うつ伏せに倒れている私が顔を上げると、いじめっ子達よりも少し遠い場所にピエロがいた。
ピエロはなぜか後ろ向きに立っていて、髪の毛はオレンジで黒のシルクハットを被り、カラフルな色の上着とズボンを着ていて、先っぽがクルンとなっている靴を履いている。
マラカスに似ているクラブを約15個リズムに乗るようなステップでジャグリングをしていた。
「やあやあ!君たち!僕がすごく面白い芸を見せてあげるよ!だからこっちにおいで!」
ピエロがそう言うといつの間にか大きな門があり、そちらに歩いていく。すると女の子A、Bが楽しそうにそのピエロについていく、そしてピエロと女の子A、Bは門の前でフッと消えたのだ。
何が起きたのかわからない女の子C、Dと私。
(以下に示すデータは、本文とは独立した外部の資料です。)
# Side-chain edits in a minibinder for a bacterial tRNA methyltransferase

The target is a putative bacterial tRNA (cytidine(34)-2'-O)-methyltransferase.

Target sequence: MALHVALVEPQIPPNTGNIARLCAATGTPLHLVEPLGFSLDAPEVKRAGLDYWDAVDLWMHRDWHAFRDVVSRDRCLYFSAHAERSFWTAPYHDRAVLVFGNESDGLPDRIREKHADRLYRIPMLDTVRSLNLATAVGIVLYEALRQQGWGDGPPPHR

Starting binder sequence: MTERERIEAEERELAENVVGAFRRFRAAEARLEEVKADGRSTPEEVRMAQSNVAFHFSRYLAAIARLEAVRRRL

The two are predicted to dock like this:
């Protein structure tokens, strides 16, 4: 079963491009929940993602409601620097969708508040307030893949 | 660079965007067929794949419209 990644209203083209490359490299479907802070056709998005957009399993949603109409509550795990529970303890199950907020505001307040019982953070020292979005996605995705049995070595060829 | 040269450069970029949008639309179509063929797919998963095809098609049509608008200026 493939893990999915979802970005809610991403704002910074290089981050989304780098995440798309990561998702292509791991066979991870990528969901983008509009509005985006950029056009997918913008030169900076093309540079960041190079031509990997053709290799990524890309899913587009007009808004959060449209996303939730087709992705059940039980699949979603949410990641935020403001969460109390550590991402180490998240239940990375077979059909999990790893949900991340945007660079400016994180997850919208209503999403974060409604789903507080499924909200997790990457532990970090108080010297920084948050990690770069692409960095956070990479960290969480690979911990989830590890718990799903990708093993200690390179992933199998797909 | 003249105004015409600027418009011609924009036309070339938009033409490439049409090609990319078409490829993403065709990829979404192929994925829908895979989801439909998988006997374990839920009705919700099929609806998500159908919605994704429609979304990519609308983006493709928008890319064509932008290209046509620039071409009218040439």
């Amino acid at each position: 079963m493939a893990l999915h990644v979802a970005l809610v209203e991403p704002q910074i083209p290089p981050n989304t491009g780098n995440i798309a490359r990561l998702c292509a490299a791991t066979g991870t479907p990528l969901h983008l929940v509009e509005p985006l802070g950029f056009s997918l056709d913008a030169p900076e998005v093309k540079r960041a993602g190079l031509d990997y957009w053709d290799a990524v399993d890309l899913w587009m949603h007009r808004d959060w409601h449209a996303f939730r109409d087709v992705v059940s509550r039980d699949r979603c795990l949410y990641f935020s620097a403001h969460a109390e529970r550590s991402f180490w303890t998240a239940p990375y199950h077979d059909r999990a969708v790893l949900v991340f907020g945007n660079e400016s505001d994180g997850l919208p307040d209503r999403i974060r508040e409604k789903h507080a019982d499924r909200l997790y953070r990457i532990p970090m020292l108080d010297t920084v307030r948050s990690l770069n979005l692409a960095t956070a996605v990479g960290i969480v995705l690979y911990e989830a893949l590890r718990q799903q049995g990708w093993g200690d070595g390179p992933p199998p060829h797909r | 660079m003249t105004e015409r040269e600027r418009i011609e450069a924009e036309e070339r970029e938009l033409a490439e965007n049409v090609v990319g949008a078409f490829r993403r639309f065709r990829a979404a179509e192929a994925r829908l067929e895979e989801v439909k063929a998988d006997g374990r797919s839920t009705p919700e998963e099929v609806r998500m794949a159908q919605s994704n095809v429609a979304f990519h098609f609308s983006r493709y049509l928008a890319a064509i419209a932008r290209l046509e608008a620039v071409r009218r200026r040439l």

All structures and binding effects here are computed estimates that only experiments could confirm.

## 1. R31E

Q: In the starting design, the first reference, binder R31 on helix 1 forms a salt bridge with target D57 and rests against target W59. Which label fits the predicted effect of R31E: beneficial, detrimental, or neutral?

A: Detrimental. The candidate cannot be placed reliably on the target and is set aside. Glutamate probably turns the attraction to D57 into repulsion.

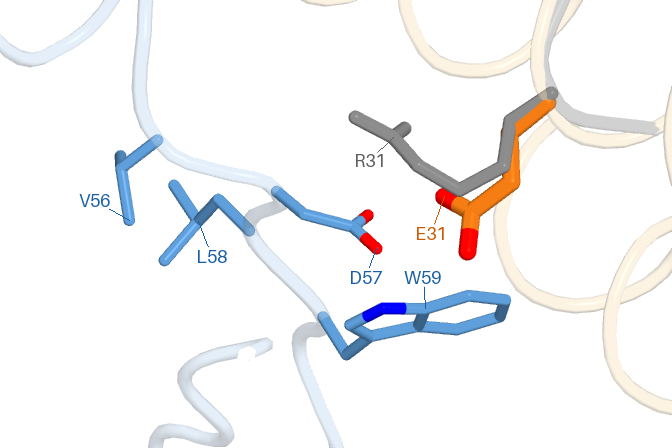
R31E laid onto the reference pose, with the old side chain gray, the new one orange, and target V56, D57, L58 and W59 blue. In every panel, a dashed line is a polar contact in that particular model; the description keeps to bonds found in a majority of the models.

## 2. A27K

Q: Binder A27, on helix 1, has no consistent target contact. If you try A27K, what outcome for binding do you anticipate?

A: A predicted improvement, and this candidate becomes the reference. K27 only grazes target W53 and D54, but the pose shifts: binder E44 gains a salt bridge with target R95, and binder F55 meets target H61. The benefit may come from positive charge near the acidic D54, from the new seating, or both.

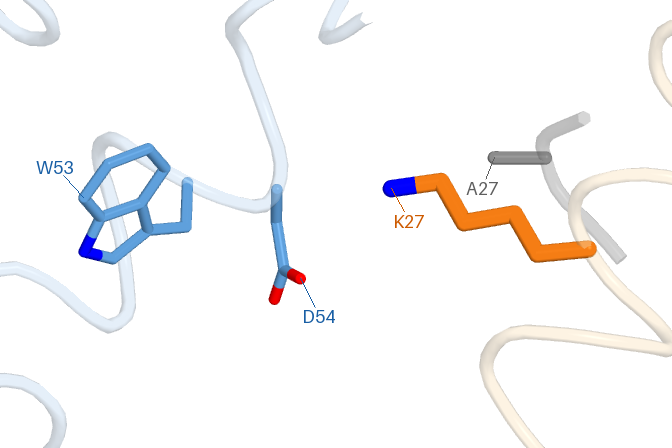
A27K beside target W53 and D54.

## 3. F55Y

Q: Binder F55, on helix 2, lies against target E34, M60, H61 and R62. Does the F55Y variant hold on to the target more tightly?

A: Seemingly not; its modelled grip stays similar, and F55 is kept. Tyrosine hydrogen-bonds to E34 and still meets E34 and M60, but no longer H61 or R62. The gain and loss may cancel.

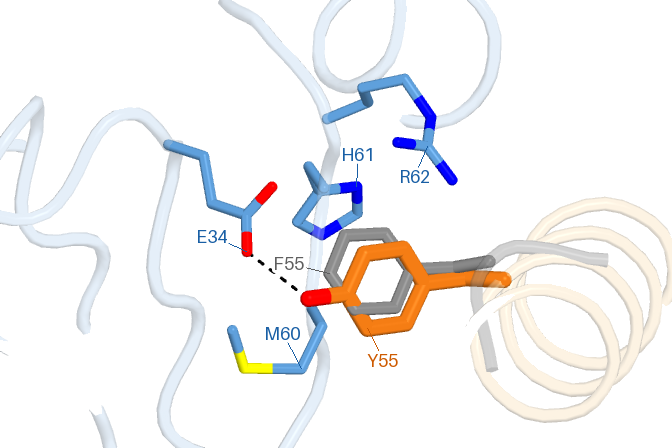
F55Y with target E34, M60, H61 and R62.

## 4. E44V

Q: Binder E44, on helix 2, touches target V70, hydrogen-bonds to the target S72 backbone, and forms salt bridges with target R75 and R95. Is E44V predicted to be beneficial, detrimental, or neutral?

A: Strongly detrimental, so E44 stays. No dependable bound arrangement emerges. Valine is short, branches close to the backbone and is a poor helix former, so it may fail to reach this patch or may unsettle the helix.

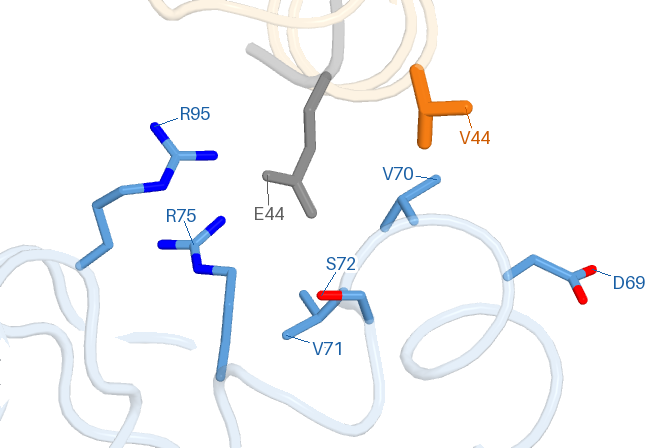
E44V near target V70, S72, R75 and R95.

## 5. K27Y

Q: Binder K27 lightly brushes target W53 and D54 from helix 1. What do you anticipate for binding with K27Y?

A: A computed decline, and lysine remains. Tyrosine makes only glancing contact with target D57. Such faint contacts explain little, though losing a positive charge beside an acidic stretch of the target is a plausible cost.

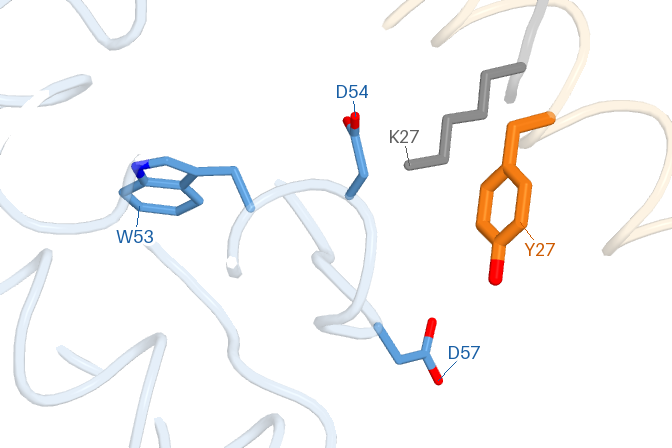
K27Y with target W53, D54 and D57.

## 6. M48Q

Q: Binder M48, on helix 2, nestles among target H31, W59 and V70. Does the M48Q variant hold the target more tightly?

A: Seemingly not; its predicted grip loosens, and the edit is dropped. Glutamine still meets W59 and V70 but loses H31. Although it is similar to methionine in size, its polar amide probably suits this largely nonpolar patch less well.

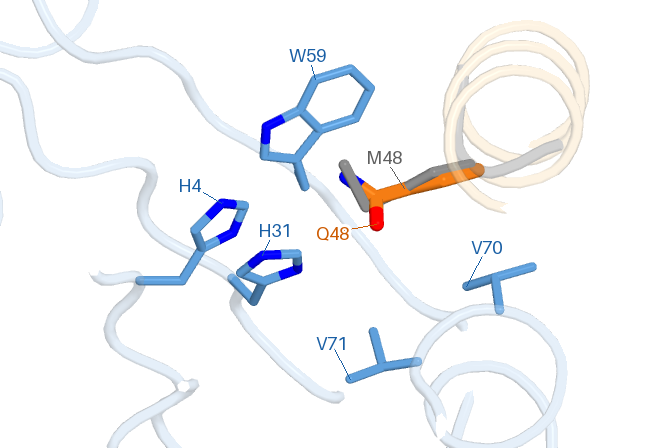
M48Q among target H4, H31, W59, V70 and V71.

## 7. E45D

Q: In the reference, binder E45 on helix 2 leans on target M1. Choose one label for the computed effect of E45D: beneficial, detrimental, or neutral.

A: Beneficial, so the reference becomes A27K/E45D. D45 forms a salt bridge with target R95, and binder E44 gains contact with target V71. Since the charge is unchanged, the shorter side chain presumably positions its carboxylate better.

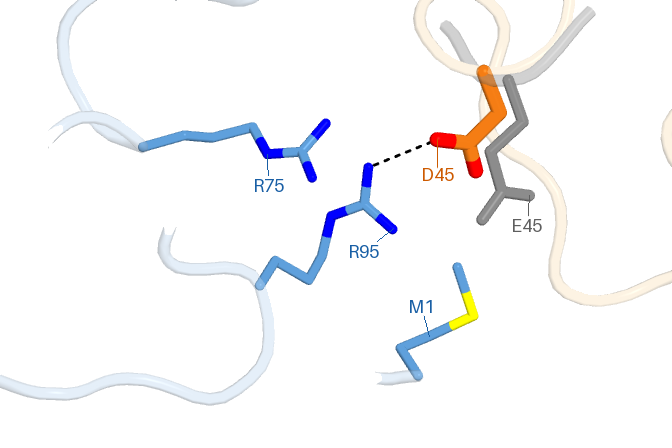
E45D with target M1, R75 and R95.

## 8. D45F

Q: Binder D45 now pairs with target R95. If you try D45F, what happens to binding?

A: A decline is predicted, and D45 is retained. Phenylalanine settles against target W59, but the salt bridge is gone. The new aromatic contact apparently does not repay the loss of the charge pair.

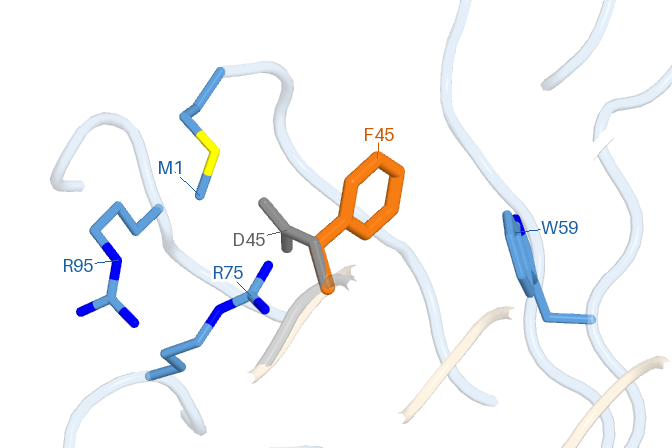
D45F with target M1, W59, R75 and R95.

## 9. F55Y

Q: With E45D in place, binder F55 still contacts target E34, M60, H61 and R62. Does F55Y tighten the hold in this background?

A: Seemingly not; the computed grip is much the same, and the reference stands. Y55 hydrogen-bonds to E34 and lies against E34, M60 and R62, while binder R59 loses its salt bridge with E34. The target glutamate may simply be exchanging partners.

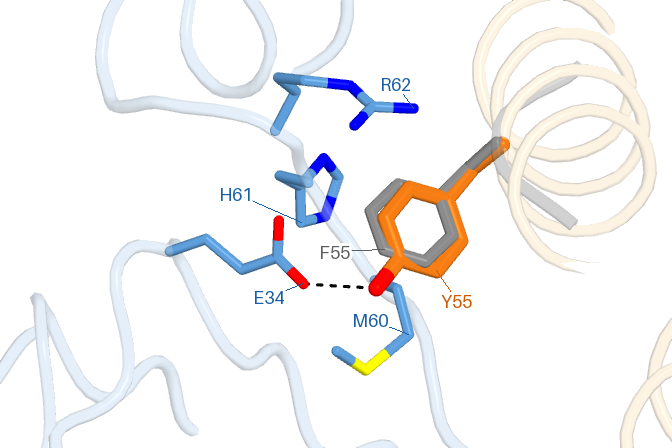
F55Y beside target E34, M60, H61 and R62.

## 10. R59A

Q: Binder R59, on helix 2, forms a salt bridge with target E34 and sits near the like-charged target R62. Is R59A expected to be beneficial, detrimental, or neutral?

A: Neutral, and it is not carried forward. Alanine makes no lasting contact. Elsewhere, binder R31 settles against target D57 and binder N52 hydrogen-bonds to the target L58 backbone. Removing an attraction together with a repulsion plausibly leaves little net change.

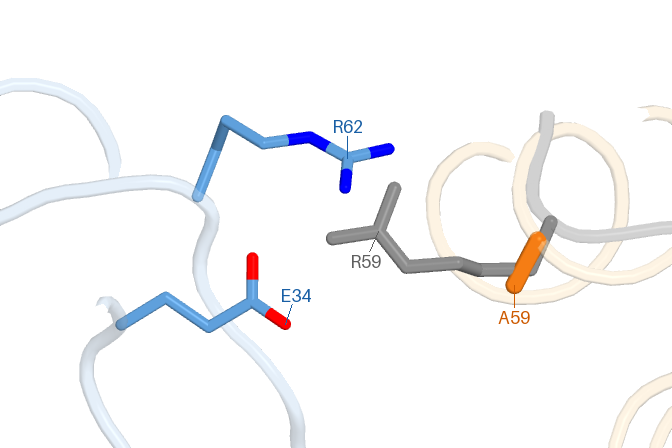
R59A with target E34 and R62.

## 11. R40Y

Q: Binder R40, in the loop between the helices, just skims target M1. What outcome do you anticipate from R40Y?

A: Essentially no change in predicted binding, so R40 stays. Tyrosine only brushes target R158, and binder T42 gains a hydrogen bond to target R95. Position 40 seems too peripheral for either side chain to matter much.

ぽかーんとしていたら、さっきのピエロがいつの間にか後ろ姿で立っていた。
「やあやあ!君たち!ここにお金がたくさんあるよ!これでお菓子やジュースが飲み放題だね!だからこっちにおいで!」
といいピエロの頭近くまで上げた両手には手のひらから溢れてしまいそうな程のお金があった。
私はお菓子やジュースがどこで買えるか気になり左右を見渡した。するといつの間にあったのか、左右に駄菓子屋とジュース販売機があった。
女の子C、Dはすごく喜び、ピエロの手から奪うように素早くお金を取るとジュースを買い始めた。
私は立ったまま呆然とその光景を見ていた。
その時である。女の子Dがジュースを持ってない右手で私の左腕を掴みピエロの所に連れて行こうとするのだ。
(やだ!私、あのピエロからお金を貰いたくないし、芸も見たくない。そんなことよりピエロの所に行きたくない!)
私はピエロの所に行きたくないと思い、足に力を入れて腰を落とし、無我夢中で女の子の手から逃れようと左腕に力を入れて振り払おうとした。
必死の抵抗が効いたのか、私の腕から女の子の手が離れて、私は一瞬バランス崩してしまい転ばぬように体の中心を後ろに集中してしまい地面に尻餅をついた。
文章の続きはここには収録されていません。